Política

SNTE 32: el debate del voto universal

abril 01, 2011

Nuestro país inició hace doscientos años eligiendo a los integrantes de los poderes públicos de manera indirecta. Se elegían electores que en segunda o tercera instancia elegían diputados, senadores y presidentes de la República. La evolución política del país fue exigiendo con el paso del tiempo nuevas modalidades de elección y representación. Hoy estos funcionarios y representantes populares son electos en México por voto directo, universal y secreto.

El SNTE nació hace más de 67 años, en 1943, eligiendo a los representantes sindicales mediante el voto también indirecto. Esta modalidad de elección se mantiene hasta hoy: comités delegacionales electos de manera directa, universal y secreta pero los comités jerárquicamente superiores (los seccionales y el nacional) se siguen eligiendo de manera indirecta, método arcaico en lo político pero perfectamente vigente y útil como método de control político y de manipulación de voluntades.

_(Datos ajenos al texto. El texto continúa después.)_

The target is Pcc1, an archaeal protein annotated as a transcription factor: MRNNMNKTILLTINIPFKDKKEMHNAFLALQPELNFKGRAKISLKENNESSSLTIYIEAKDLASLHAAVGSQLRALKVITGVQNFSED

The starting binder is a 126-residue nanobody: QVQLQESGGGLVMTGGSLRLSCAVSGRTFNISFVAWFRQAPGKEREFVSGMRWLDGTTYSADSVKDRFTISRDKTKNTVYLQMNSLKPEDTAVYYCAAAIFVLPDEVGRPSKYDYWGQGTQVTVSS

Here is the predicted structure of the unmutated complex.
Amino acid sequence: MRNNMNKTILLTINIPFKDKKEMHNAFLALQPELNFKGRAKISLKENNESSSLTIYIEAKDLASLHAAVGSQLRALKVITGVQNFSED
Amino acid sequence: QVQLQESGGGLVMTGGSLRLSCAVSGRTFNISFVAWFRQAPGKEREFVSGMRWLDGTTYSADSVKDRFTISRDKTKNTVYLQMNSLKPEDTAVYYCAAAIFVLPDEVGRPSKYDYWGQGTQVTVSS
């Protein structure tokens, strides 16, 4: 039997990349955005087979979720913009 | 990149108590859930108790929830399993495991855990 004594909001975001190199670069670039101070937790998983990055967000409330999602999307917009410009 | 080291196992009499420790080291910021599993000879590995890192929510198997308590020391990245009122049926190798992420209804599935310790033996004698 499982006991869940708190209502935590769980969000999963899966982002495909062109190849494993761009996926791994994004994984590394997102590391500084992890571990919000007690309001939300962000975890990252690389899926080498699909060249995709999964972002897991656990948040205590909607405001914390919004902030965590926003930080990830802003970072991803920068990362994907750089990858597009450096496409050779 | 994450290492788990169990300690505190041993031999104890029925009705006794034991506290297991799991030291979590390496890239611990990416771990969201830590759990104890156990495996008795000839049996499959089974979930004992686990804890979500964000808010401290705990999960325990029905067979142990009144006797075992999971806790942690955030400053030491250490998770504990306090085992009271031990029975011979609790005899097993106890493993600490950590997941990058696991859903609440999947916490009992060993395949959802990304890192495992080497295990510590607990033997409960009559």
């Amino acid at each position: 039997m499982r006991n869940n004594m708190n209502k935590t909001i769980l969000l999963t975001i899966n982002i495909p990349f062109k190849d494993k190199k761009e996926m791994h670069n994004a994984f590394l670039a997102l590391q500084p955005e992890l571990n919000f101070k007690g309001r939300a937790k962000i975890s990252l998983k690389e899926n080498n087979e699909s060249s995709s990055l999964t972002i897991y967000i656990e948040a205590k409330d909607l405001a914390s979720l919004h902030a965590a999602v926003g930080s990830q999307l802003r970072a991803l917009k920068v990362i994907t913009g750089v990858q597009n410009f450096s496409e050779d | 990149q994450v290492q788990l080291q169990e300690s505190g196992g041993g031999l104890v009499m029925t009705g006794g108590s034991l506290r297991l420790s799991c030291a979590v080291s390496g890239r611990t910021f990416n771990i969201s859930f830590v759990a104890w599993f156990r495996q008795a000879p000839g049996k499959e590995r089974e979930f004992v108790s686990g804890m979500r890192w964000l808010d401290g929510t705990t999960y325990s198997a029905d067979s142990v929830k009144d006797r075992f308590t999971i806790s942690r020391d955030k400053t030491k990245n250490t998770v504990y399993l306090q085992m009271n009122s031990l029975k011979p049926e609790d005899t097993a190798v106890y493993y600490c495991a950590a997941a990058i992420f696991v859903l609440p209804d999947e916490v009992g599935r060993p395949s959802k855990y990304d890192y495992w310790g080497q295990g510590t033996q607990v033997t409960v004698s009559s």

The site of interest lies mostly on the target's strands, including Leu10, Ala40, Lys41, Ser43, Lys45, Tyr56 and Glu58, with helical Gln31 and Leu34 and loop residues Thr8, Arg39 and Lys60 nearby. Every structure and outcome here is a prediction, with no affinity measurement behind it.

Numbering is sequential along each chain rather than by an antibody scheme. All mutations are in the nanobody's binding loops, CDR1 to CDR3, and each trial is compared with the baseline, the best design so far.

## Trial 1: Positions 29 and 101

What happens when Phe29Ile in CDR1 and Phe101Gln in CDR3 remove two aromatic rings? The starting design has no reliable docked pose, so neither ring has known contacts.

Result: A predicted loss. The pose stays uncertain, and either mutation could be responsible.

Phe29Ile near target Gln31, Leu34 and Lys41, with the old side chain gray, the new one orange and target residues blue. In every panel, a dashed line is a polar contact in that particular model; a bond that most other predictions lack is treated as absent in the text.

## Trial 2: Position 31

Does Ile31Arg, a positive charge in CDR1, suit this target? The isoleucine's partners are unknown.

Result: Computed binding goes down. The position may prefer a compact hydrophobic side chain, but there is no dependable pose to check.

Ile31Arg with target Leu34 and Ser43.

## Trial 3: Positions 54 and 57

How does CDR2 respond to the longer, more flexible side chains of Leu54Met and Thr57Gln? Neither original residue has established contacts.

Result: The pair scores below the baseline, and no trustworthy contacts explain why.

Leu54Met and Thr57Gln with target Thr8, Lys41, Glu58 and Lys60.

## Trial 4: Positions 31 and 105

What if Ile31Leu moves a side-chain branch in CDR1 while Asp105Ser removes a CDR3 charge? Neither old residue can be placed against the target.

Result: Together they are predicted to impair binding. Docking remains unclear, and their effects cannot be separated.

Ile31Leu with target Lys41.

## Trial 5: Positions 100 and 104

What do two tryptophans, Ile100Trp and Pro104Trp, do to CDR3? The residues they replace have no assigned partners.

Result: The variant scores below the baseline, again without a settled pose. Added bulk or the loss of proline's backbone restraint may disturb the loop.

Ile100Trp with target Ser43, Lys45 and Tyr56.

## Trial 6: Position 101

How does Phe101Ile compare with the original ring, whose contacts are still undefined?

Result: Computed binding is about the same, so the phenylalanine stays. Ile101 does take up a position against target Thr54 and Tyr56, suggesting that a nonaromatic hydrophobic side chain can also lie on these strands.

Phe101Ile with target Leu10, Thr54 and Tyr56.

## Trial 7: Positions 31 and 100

Secciones como la 32 (que entrará pronto a proceso electoral) eligen a su comité ejecutivo –que dura cuatro años en funciones– mediante la decisión de aproximadamente mil 200 personas representando a casi 90 mil trabajadores. En sí mismo el proceso no es reprobable sino sólo cuando estos mil 200 electores indirectos son inducidos o presionados tanto por la vía sindical como por la oficial de la Secretaría de Educación de Veracruz (SEV) a votar en un sentido tal que mantenga el estado de cosas nacido en el muy lejano año de 1978, estado de cosas que fue reconfigurado hace más de un cuarto de siglo a partir de marzo de 1984. Ateniéndome sólo a la ya muy larga edad, esta situación política sindical es equiparable a regímenes de largo aliento como los de Libia o Túnez o Egipto donde se desoyó o reprimió cualquier tipo (todo tipo) de crítica hasta el momento en que una chispa hizo caer todo el edificio.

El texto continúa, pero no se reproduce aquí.